- **Your assignment**
Please write out word for word the opening lines of the material, including the line with "The two are" as the last.

- **Source data**
#####

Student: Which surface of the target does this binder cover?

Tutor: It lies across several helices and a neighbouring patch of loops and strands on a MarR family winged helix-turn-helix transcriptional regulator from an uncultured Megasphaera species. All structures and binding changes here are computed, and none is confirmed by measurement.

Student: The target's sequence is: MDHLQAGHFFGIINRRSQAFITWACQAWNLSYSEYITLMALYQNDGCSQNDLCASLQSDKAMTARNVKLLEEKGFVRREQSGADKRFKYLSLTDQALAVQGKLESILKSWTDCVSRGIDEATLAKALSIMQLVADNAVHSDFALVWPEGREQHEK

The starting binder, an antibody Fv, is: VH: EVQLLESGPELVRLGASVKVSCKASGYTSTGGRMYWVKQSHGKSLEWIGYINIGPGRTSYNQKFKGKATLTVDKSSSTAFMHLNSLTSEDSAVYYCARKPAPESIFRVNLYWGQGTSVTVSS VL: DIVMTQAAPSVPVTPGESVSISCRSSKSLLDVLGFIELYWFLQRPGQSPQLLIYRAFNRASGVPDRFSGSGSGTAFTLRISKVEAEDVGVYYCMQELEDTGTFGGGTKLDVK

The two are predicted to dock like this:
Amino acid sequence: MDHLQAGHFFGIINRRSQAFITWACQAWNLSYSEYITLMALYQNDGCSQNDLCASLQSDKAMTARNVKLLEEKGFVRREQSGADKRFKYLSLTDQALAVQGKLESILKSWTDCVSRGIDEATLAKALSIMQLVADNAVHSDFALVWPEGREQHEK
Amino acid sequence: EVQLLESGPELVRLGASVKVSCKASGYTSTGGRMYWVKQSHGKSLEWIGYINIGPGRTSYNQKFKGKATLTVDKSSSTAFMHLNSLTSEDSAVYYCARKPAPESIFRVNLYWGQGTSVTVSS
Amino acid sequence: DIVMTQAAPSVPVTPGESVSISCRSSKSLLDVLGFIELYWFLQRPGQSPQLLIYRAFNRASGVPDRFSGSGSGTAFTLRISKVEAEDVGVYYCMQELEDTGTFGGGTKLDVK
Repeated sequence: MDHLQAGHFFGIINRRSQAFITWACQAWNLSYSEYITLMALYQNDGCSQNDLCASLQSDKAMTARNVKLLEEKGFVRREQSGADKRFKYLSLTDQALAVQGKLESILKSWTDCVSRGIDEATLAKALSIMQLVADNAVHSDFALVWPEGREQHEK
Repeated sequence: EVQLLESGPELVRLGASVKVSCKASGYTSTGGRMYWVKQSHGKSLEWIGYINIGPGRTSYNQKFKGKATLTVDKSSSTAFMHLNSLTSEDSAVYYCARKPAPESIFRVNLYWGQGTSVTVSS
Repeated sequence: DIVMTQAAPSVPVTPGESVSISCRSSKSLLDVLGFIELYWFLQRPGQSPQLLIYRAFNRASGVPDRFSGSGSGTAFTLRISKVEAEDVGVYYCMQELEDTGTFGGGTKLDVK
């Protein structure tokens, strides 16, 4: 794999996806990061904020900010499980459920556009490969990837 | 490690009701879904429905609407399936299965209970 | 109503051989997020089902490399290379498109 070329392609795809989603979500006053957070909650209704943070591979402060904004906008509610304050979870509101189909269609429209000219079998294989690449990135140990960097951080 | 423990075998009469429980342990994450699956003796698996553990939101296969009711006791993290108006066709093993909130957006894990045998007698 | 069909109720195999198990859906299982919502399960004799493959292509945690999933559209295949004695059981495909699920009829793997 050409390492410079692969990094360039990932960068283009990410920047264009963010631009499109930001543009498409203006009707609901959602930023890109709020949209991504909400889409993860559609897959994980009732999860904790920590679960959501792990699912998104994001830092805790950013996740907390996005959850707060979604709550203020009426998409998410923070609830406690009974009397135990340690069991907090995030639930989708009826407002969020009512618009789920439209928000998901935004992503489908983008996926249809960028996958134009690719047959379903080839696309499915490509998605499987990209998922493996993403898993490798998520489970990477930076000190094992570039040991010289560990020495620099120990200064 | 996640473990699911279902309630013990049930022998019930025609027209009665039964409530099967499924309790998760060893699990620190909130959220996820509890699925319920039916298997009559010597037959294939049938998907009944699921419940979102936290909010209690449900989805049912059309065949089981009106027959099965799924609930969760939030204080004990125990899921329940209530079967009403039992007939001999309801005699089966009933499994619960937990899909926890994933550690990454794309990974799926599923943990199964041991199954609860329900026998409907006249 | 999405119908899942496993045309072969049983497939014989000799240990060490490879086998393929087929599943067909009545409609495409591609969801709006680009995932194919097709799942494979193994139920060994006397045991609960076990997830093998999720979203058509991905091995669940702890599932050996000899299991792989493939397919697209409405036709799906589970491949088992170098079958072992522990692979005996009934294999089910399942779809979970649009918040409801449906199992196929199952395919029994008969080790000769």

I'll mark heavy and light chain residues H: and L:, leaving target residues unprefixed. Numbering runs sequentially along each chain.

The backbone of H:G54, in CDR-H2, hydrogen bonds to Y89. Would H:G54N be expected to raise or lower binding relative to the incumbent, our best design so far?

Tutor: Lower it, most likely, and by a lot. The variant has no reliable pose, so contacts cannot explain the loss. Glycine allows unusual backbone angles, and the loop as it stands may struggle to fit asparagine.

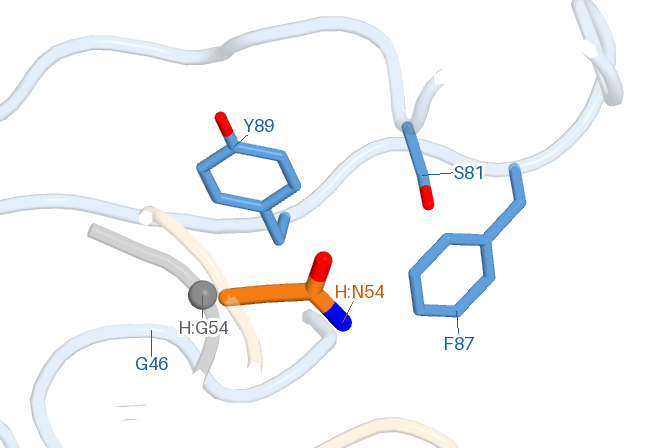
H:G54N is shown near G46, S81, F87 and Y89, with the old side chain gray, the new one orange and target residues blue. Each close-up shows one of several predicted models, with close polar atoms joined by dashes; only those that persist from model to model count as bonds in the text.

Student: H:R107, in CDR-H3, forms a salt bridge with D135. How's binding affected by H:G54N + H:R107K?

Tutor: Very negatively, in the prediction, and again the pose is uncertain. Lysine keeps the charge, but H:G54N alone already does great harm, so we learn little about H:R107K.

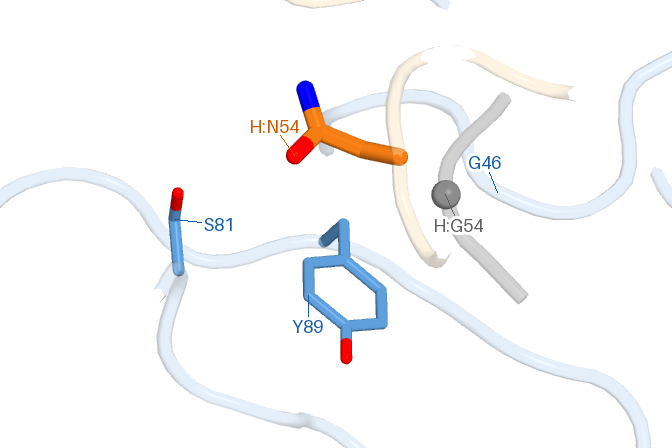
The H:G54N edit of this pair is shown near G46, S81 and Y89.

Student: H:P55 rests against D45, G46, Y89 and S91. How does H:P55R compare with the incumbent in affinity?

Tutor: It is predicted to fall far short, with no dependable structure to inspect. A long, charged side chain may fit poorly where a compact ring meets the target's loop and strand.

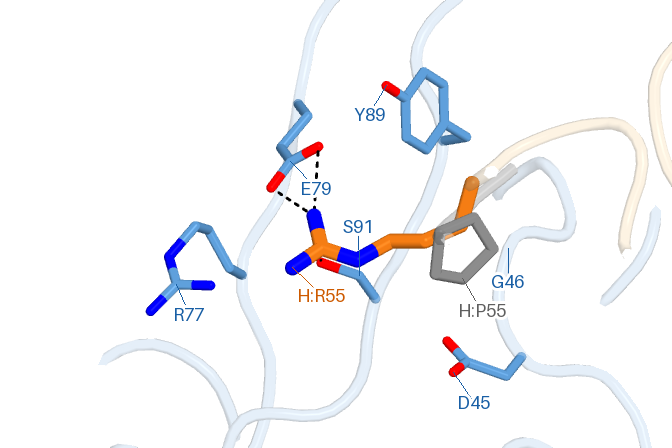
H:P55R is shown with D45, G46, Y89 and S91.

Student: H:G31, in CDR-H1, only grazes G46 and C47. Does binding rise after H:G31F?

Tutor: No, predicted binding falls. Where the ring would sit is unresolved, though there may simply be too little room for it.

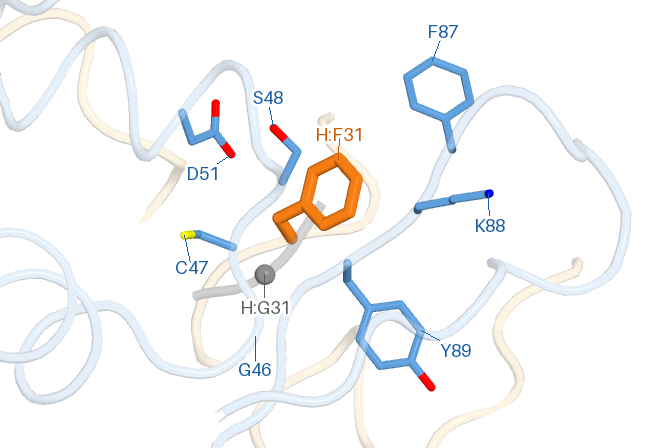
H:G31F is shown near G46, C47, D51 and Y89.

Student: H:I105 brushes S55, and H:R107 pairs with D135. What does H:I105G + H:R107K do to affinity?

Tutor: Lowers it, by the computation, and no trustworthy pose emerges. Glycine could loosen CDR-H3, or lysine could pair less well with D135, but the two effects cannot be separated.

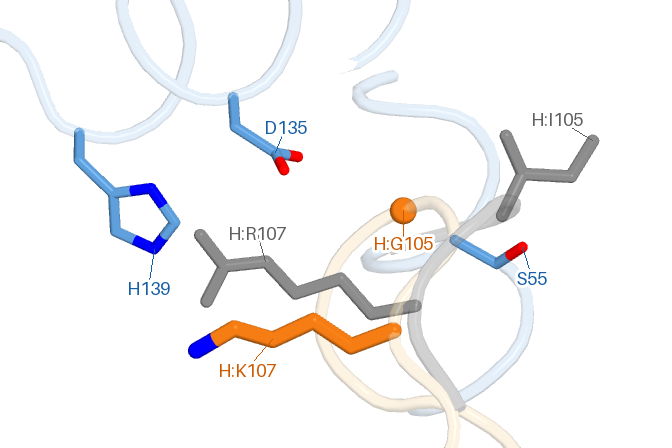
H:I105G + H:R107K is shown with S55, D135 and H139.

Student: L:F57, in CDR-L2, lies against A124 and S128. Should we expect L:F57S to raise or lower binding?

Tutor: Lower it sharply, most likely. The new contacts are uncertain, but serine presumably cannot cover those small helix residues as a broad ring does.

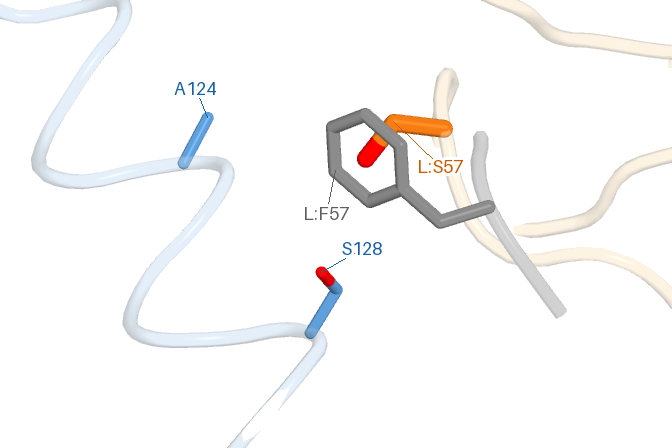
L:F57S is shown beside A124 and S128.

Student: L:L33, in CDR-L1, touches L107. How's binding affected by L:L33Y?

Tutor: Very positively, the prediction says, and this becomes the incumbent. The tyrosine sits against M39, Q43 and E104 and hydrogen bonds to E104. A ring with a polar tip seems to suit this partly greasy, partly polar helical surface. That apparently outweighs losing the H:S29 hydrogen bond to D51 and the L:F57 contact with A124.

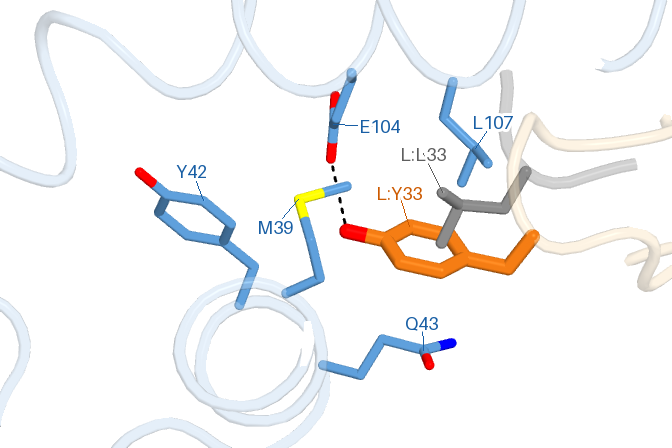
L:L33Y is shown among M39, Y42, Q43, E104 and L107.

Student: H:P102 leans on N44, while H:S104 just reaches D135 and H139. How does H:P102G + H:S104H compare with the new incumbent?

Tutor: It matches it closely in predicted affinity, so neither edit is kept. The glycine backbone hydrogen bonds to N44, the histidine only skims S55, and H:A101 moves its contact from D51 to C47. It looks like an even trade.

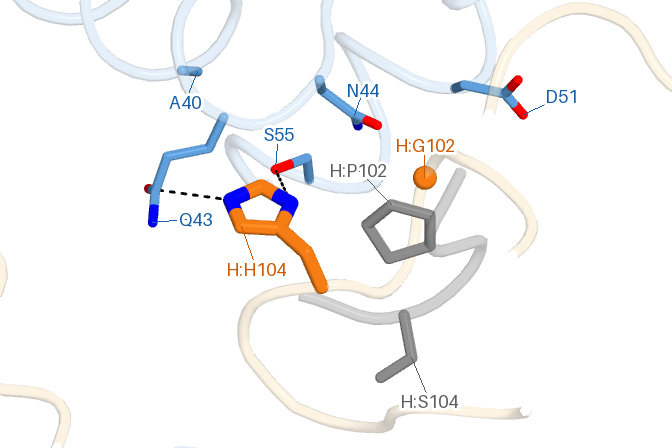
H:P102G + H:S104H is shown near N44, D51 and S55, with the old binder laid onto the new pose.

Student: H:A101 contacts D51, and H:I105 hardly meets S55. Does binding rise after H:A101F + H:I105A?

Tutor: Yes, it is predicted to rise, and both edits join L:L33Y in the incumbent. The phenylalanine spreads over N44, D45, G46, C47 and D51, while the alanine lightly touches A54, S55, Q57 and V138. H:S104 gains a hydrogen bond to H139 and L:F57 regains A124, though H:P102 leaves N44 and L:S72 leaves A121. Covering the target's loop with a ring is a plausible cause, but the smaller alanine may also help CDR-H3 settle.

#####

- **Task result**
Student: Which surface of the target does this binder cover?

Tutor: It lies across several helices and a neighbouring patch of loops and strands on a MarR family winged helix-turn-helix transcriptional regulator from an uncultured Megasphaera species. All structures and binding changes here are computed, and none is confirmed by measurement.

Student: The target's sequence is: MDHLQAGHFFGIINRRSQAFITWACQAWNLSYSEYITLMALYQNDGCSQNDLCASLQSDKAMTARNVKLLEEKGFVRREQSGADKRFKYLSLTDQALAVQGKLESILKSWTDCVSRGIDEATLAKALSIMQLVADNAVHSDFALVWPEGREQHEK

The starting binder, an antibody Fv, is: VH: EVQLLESGPELVRLGASVKVSCKASGYTSTGGRMYWVKQSHGKSLEWIGYINIGPGRTSYNQKFKGKATLTVDKSSSTAFMHLNSLTSEDSAVYYCARKPAPESIFRVNLYWGQGTSVTVSS VL: DIVMTQAAPSVPVTPGESVSISCRSSKSLLDVLGFIELYWFLQRPGQSPQLLIYRAFNRASGVPDRFSGSGSGTAFTLRISKVEAEDVGVYYCMQELEDTGTFGGGTKLDVK

The two are predicted to dock like this:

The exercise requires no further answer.